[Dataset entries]
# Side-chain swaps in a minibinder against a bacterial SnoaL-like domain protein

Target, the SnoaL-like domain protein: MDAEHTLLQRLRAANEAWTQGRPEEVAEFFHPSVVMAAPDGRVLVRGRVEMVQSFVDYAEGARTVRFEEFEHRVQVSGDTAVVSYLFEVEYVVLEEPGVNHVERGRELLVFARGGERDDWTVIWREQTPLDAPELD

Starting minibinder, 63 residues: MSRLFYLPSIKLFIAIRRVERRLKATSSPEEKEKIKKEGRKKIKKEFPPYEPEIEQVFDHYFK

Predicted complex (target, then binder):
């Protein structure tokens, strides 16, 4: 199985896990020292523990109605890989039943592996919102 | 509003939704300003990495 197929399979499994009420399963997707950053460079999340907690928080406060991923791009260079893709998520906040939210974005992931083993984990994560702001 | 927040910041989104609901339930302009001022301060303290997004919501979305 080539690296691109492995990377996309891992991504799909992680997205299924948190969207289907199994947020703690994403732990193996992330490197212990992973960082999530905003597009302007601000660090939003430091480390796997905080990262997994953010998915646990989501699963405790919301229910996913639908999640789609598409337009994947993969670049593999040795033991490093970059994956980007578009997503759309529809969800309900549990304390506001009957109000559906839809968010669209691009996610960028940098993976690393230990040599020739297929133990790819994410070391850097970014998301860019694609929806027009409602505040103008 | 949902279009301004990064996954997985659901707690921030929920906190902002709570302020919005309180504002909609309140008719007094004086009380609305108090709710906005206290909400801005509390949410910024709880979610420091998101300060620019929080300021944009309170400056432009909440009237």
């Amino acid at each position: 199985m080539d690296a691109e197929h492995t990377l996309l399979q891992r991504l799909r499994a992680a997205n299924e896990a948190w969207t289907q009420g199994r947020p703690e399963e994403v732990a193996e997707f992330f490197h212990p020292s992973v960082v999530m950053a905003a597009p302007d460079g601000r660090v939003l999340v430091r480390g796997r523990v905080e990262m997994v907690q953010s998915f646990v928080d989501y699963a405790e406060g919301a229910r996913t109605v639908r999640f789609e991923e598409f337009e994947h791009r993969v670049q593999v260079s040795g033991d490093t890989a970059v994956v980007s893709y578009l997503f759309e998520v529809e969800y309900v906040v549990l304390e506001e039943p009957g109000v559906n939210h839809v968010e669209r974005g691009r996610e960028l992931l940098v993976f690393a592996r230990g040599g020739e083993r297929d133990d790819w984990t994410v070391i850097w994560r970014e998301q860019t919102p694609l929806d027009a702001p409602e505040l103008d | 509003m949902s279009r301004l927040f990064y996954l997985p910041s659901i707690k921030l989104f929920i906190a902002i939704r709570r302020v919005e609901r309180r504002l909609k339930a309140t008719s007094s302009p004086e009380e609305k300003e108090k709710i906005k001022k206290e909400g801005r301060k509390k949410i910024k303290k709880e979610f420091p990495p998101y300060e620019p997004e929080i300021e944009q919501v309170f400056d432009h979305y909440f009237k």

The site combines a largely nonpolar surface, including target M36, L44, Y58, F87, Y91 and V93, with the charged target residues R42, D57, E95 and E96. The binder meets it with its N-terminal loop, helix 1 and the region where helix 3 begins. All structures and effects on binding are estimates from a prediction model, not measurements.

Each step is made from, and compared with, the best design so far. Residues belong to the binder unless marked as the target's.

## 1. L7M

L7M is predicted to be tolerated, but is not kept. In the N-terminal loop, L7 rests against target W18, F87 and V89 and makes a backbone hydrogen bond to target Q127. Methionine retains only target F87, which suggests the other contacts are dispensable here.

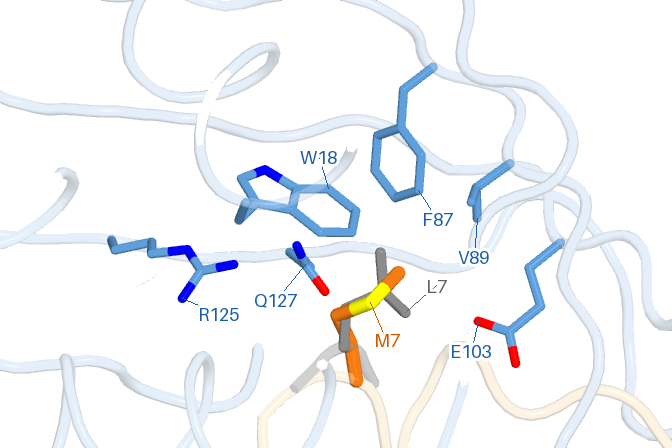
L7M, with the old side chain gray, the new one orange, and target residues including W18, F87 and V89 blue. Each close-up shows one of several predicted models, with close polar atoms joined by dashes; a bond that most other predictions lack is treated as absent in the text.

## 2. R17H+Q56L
...
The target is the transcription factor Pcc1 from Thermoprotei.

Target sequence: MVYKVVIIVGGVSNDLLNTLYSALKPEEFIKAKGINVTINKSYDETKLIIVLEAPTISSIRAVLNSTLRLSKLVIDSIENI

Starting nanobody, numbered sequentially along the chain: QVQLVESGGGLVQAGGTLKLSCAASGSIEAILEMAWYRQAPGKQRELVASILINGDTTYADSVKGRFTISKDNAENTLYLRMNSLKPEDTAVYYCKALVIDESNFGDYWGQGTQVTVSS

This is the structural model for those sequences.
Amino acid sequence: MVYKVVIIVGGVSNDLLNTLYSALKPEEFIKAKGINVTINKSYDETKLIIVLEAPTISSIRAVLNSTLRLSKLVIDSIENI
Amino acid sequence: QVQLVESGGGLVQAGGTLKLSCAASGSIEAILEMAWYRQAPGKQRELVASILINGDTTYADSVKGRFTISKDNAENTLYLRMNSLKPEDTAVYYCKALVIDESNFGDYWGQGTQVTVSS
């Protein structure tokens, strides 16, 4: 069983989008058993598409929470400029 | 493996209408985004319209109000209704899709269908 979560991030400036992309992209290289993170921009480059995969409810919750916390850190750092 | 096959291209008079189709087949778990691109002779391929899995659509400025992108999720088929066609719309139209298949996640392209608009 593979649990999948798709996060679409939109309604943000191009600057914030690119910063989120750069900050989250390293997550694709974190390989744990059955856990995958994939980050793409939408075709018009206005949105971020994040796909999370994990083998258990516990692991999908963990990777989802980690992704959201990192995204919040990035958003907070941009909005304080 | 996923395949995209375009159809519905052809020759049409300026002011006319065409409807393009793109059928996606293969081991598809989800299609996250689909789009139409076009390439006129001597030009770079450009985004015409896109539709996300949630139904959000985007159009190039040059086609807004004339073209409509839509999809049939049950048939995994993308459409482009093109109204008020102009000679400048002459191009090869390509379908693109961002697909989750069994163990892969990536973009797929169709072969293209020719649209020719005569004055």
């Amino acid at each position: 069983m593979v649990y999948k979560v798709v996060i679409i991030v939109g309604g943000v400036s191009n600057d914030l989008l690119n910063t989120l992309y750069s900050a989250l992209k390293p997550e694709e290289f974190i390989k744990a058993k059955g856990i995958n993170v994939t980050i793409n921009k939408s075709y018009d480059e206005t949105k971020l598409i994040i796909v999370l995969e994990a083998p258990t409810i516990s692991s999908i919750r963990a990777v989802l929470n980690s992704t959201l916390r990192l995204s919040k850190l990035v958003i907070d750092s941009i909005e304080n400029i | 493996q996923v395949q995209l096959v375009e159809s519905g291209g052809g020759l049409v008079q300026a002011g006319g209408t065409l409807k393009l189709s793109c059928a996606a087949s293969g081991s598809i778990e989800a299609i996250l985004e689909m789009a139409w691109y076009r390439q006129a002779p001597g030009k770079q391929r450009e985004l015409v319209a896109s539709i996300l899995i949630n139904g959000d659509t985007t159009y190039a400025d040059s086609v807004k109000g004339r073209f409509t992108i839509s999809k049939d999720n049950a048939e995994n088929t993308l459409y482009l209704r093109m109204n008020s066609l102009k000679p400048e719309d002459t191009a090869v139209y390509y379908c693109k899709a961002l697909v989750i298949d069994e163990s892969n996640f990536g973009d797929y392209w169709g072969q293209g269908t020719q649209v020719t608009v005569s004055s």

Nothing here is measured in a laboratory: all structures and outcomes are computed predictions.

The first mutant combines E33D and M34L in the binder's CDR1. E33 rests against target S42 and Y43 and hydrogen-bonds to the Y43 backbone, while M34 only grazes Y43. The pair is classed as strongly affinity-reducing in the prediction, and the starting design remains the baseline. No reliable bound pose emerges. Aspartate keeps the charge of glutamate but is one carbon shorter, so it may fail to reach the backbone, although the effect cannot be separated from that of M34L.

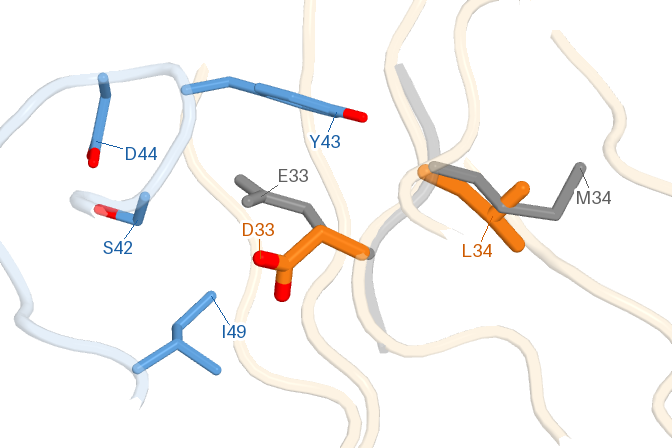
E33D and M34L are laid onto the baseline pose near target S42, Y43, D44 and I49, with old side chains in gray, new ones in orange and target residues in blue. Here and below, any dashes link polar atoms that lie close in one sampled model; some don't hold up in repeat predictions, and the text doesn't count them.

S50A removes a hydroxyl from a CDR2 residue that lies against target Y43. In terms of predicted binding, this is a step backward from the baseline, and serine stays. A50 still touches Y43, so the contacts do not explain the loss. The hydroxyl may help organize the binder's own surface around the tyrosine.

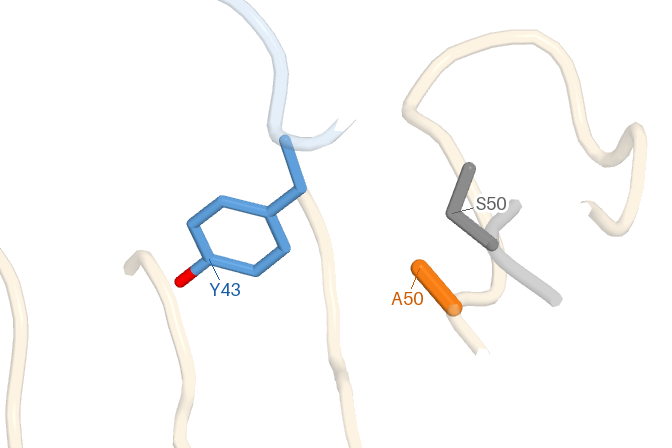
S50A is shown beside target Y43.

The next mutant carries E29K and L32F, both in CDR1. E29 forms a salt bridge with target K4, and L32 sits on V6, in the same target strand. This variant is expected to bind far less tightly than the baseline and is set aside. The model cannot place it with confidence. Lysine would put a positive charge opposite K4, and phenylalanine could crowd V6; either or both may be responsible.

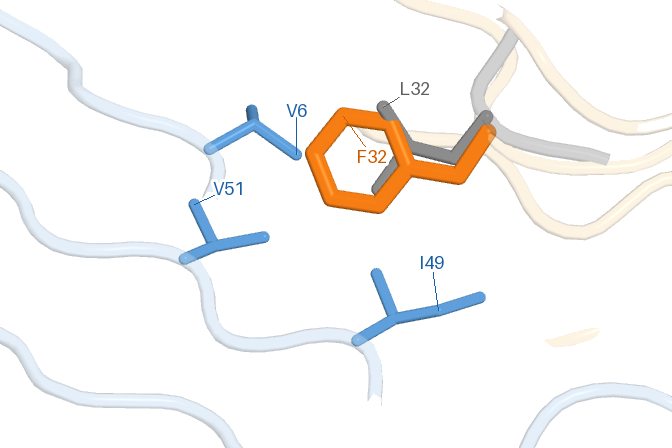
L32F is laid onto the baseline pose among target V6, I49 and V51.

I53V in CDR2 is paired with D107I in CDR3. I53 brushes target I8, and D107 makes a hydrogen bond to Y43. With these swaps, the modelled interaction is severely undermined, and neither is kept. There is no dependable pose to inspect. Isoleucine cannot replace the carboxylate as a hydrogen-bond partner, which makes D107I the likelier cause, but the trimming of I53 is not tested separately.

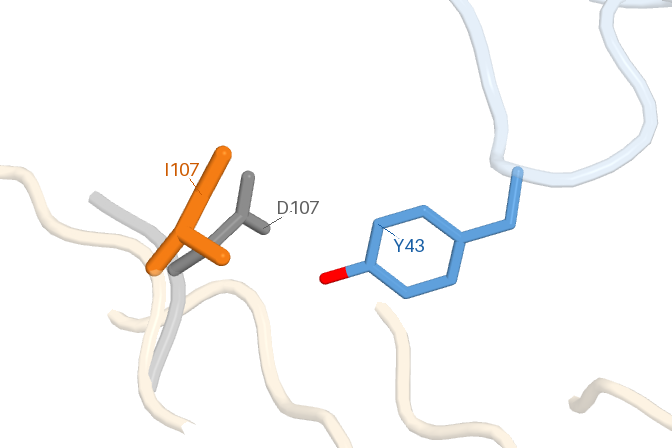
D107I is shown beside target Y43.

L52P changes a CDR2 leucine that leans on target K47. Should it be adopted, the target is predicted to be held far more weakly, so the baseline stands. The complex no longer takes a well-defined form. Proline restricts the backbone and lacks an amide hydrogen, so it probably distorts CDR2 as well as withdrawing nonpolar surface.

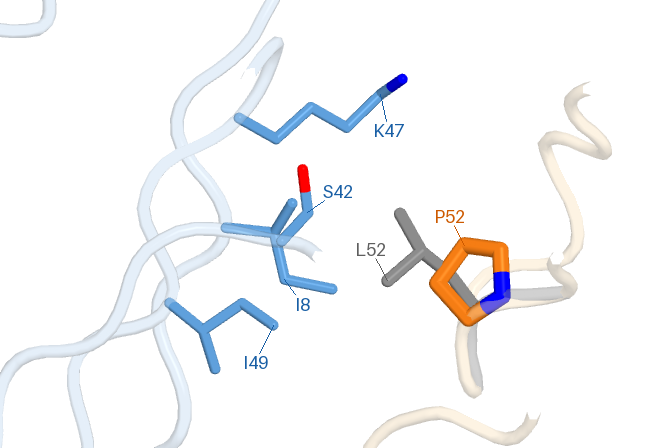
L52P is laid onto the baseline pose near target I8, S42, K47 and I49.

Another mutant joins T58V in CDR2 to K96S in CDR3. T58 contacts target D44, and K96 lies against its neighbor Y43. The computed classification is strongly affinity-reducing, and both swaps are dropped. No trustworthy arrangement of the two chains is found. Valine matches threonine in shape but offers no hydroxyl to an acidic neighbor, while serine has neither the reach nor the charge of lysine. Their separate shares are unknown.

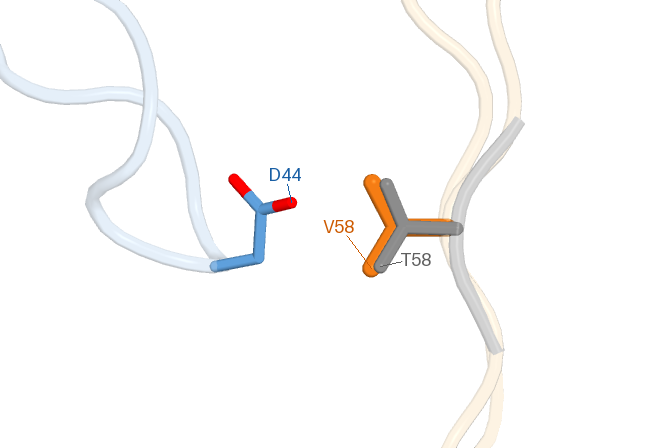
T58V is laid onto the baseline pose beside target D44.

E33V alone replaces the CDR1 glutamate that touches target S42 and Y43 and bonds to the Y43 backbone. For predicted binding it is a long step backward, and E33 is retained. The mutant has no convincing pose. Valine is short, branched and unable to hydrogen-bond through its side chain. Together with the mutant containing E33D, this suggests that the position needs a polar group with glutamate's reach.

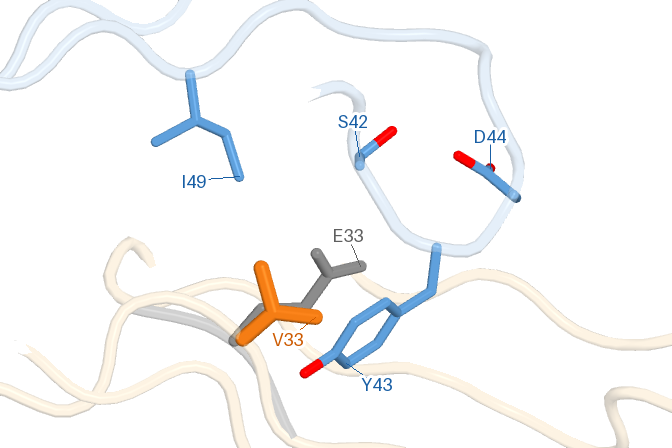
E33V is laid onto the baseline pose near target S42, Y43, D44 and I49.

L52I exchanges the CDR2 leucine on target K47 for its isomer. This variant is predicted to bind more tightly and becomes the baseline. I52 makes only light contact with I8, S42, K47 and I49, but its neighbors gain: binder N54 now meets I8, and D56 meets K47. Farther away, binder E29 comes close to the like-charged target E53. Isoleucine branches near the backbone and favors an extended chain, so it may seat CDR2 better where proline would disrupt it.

What is needed:
Using the records above, print exactly the lines between the ones containing "D107I is shown beside target Y43." and "L52P is laid", inclusive, and nothing else; no pictures.

Response to this exercise:
D107I is shown beside target Y43.

L52P changes a CDR2 leucine that leans on target K47. Should it be adopted, the target is predicted to be held far more weakly, so the baseline stands. The complex no longer takes a well-defined form. Proline restricts the backbone and lacks an amide hydrogen, so it probably distorts CDR2 as well as withdrawing nonpolar surface.

L52P is laid onto the baseline pose near target I8, S42, K47 and I49.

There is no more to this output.